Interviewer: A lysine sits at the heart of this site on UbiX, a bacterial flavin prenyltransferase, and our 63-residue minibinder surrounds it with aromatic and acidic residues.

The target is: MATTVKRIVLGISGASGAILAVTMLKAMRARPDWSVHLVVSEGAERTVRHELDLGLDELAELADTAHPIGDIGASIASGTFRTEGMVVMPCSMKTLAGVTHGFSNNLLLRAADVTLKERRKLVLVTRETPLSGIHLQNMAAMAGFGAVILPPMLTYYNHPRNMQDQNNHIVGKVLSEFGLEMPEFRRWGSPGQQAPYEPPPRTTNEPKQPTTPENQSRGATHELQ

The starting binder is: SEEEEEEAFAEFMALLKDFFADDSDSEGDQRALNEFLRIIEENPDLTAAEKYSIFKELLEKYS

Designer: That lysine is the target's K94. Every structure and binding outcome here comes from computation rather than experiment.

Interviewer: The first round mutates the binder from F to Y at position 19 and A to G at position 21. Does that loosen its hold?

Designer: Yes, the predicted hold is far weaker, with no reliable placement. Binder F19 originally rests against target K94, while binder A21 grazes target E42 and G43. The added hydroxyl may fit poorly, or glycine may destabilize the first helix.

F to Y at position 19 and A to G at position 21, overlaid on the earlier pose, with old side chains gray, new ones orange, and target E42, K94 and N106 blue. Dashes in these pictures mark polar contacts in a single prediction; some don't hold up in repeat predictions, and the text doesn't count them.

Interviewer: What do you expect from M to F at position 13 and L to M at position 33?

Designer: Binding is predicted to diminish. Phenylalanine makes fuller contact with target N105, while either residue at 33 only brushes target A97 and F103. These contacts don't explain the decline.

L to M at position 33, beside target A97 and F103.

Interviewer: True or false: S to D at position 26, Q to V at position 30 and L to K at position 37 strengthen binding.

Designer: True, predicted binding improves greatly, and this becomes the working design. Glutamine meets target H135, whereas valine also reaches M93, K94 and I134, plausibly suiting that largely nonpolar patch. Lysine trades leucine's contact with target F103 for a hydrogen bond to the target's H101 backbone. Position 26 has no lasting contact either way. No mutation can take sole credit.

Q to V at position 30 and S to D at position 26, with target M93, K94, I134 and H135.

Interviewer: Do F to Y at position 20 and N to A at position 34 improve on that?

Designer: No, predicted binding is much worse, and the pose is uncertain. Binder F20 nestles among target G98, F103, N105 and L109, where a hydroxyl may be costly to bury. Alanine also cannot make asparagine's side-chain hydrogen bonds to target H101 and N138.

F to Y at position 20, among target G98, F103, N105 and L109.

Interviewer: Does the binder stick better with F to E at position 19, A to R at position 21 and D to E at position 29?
---+---
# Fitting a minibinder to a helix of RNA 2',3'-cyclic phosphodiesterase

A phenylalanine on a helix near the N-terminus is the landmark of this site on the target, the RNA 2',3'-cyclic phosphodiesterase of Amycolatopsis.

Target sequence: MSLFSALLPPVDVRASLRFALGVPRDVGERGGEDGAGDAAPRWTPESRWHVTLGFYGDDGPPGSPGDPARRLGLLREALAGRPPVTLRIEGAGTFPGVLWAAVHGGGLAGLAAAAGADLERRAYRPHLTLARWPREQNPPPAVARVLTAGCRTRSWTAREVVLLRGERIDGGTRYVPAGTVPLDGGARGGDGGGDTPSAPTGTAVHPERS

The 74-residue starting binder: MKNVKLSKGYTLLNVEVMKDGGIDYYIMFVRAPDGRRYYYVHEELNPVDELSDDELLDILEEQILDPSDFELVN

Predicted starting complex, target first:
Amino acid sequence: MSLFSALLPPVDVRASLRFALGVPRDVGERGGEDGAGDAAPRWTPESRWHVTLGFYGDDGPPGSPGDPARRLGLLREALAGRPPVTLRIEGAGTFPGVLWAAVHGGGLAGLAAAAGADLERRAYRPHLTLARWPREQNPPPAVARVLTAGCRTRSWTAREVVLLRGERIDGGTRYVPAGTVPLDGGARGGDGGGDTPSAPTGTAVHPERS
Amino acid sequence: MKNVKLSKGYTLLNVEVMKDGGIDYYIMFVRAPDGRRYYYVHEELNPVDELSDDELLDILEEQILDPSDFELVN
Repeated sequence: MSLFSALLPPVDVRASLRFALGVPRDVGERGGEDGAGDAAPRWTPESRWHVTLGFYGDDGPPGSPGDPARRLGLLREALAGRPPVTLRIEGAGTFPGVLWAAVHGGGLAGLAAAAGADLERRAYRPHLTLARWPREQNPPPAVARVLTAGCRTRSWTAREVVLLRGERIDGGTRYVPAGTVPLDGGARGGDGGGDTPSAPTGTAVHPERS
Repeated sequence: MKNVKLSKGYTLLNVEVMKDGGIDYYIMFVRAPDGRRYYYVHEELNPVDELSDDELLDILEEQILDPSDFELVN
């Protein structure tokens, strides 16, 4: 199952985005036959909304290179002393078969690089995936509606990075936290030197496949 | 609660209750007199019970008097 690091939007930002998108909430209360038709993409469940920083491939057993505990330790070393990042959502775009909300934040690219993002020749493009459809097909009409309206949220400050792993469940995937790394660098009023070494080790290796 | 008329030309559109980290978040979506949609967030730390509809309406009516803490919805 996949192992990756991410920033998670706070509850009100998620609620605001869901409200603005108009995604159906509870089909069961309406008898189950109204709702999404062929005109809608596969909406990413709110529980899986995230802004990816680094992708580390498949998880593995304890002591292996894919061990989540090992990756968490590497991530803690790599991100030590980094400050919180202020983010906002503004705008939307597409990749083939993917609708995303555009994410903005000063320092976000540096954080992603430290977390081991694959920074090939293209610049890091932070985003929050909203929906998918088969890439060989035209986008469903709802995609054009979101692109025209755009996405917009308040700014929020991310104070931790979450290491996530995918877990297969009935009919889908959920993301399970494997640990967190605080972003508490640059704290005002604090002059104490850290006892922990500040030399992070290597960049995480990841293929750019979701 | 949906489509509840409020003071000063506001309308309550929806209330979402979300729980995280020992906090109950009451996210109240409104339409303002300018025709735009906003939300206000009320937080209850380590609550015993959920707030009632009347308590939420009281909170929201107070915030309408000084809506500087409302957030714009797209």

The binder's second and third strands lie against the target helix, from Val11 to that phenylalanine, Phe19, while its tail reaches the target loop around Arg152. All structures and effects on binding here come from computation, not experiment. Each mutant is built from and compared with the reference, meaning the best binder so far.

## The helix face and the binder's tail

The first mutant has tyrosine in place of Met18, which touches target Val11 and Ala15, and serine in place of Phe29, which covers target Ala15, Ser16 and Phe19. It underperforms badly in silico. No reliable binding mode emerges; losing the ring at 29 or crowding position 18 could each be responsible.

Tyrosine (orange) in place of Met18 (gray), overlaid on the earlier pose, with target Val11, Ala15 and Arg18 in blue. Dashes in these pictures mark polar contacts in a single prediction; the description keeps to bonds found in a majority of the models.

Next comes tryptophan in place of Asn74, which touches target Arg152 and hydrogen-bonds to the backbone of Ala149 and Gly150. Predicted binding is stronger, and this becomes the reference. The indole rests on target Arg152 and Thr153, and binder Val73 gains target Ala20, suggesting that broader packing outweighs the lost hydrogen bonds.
---+---
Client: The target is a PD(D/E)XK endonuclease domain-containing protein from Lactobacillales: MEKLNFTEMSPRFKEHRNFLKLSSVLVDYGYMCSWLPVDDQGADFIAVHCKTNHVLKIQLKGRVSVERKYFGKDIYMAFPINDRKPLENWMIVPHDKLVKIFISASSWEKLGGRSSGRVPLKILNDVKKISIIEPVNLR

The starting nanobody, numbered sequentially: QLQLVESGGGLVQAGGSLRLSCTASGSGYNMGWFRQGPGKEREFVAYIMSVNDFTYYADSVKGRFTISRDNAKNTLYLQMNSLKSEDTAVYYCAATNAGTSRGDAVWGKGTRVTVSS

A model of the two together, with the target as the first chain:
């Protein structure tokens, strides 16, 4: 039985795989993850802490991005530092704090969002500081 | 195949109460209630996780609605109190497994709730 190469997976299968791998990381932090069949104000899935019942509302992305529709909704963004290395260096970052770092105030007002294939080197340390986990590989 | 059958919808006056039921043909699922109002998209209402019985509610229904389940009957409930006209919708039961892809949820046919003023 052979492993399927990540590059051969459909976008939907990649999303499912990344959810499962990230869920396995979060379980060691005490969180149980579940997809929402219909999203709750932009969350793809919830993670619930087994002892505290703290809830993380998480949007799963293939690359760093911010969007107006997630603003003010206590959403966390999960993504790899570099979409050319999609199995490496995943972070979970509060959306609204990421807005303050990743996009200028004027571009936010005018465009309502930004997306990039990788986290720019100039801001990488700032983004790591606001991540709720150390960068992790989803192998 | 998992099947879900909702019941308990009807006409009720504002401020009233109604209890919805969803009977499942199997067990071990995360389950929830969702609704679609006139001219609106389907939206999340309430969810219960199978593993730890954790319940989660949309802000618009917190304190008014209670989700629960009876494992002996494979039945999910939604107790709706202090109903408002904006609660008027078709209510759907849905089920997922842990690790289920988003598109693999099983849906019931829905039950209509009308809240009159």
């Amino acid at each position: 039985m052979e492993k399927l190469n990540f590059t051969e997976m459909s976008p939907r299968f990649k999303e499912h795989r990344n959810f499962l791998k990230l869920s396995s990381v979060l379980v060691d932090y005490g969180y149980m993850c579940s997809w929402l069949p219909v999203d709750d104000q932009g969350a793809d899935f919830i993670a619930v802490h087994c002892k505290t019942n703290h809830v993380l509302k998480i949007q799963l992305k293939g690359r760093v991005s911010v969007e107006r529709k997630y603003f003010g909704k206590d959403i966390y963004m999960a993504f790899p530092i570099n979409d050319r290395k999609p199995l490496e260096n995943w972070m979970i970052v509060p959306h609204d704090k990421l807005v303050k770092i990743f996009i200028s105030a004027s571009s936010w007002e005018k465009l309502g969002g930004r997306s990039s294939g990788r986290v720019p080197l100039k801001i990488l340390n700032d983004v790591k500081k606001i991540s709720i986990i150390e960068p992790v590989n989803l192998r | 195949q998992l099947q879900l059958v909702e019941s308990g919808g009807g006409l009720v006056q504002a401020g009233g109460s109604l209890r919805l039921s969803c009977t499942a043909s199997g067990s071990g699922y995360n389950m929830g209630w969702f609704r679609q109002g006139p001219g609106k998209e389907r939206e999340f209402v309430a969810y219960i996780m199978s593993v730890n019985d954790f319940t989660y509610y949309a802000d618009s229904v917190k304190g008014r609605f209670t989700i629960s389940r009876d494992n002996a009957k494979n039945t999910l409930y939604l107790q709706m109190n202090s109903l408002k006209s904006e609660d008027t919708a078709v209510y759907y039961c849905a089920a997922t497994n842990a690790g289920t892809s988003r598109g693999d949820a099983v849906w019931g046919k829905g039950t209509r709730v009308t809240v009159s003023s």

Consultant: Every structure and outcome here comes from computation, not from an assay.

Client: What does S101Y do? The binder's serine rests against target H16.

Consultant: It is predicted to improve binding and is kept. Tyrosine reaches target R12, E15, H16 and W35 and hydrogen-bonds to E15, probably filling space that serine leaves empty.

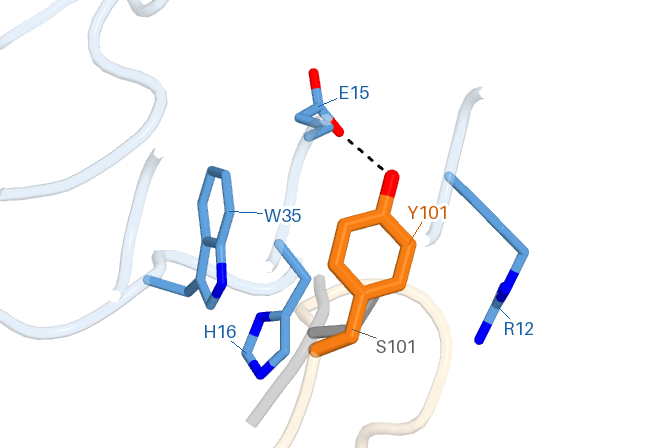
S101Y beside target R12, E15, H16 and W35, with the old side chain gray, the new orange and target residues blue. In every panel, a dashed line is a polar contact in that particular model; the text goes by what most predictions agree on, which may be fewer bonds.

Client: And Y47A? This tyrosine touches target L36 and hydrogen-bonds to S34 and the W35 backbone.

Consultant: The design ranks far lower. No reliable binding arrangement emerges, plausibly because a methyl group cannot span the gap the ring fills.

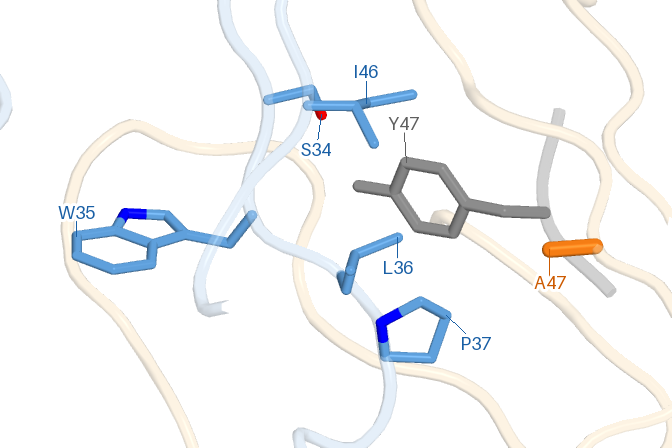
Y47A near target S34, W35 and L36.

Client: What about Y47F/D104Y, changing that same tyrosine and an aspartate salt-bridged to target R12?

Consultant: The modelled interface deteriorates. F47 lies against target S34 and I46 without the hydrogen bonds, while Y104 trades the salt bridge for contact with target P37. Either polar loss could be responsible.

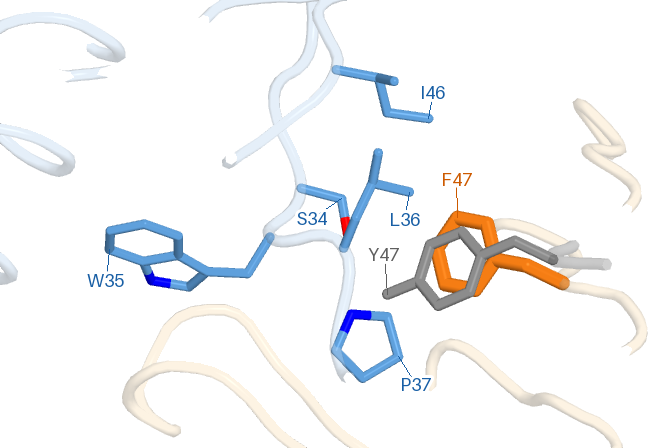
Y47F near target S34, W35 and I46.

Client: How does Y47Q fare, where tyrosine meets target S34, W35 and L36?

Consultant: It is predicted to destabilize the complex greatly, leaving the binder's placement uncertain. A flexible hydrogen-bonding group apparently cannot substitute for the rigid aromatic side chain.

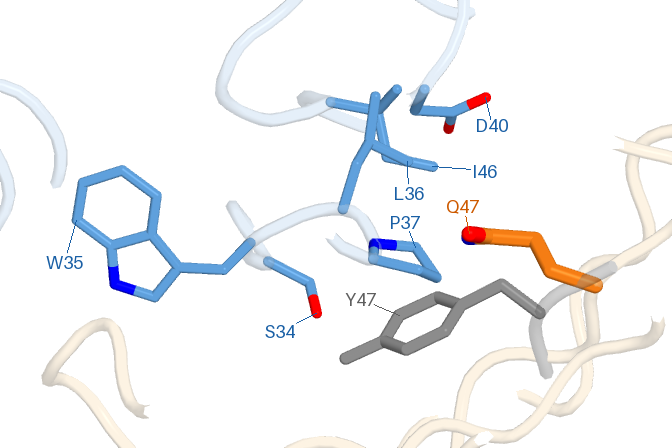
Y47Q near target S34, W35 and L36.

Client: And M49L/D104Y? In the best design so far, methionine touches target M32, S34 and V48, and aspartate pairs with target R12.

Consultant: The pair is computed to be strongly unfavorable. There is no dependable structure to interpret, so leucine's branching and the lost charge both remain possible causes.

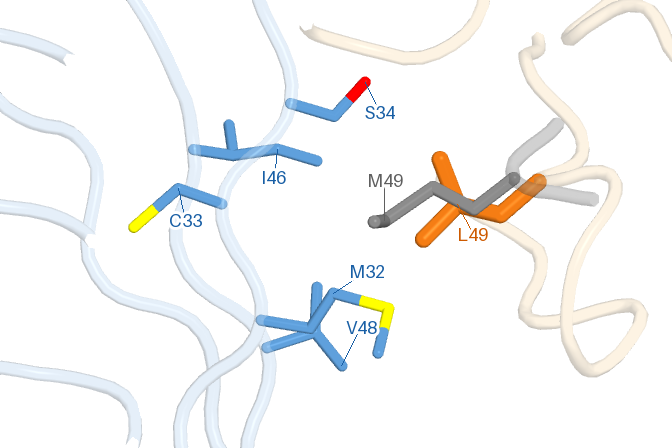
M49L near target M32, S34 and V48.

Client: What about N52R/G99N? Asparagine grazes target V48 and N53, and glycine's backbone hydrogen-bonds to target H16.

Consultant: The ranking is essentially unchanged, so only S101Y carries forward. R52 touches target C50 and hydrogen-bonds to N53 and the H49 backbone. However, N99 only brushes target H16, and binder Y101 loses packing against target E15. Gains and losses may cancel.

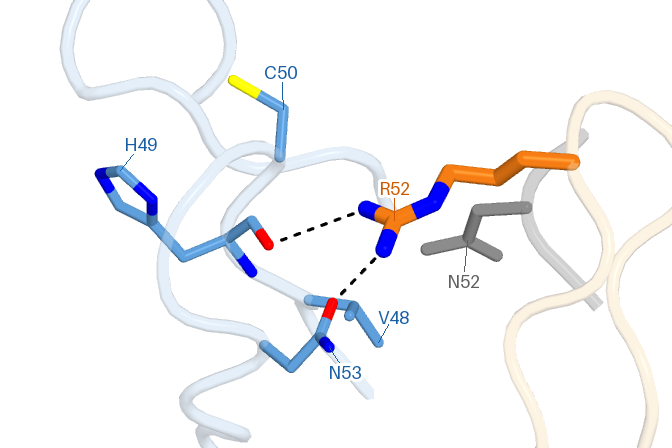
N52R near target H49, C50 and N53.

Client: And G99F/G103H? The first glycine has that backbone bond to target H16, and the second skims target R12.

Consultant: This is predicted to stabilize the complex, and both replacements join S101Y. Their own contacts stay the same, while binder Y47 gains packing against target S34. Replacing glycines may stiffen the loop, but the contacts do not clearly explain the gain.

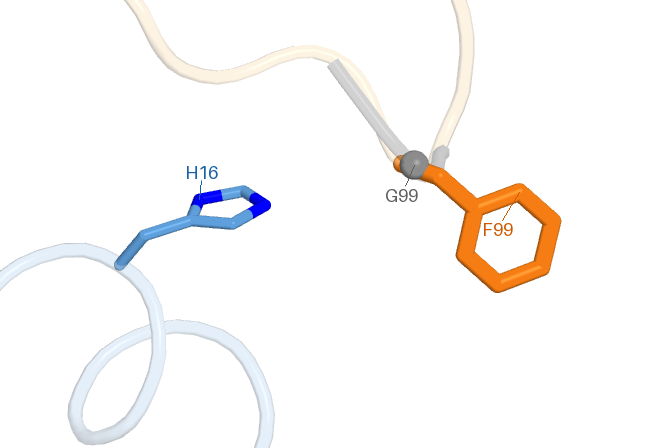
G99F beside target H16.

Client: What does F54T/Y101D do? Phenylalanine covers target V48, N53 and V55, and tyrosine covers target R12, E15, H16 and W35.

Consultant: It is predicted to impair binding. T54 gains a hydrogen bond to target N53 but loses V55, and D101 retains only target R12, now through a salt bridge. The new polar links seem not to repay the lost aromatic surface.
---+---
Give again the lines of the listing above that run from the one with "Client: And G99F/G103H?" up to and including the one with "G99F beside target H16.". Keep them exact and omit the pictures.

— Task answer —
Client: And G99F/G103H? The first glycine has that backbone bond to target H16, and the second skims target R12.

Consultant: This is predicted to stabilize the complex, and both replacements join S101Y. Their own contacts stay the same, while binder Y47 gains packing against target S34. Replacing glycines may stiffen the loop, but the contacts do not clearly explain the gain.

G99F beside target H16.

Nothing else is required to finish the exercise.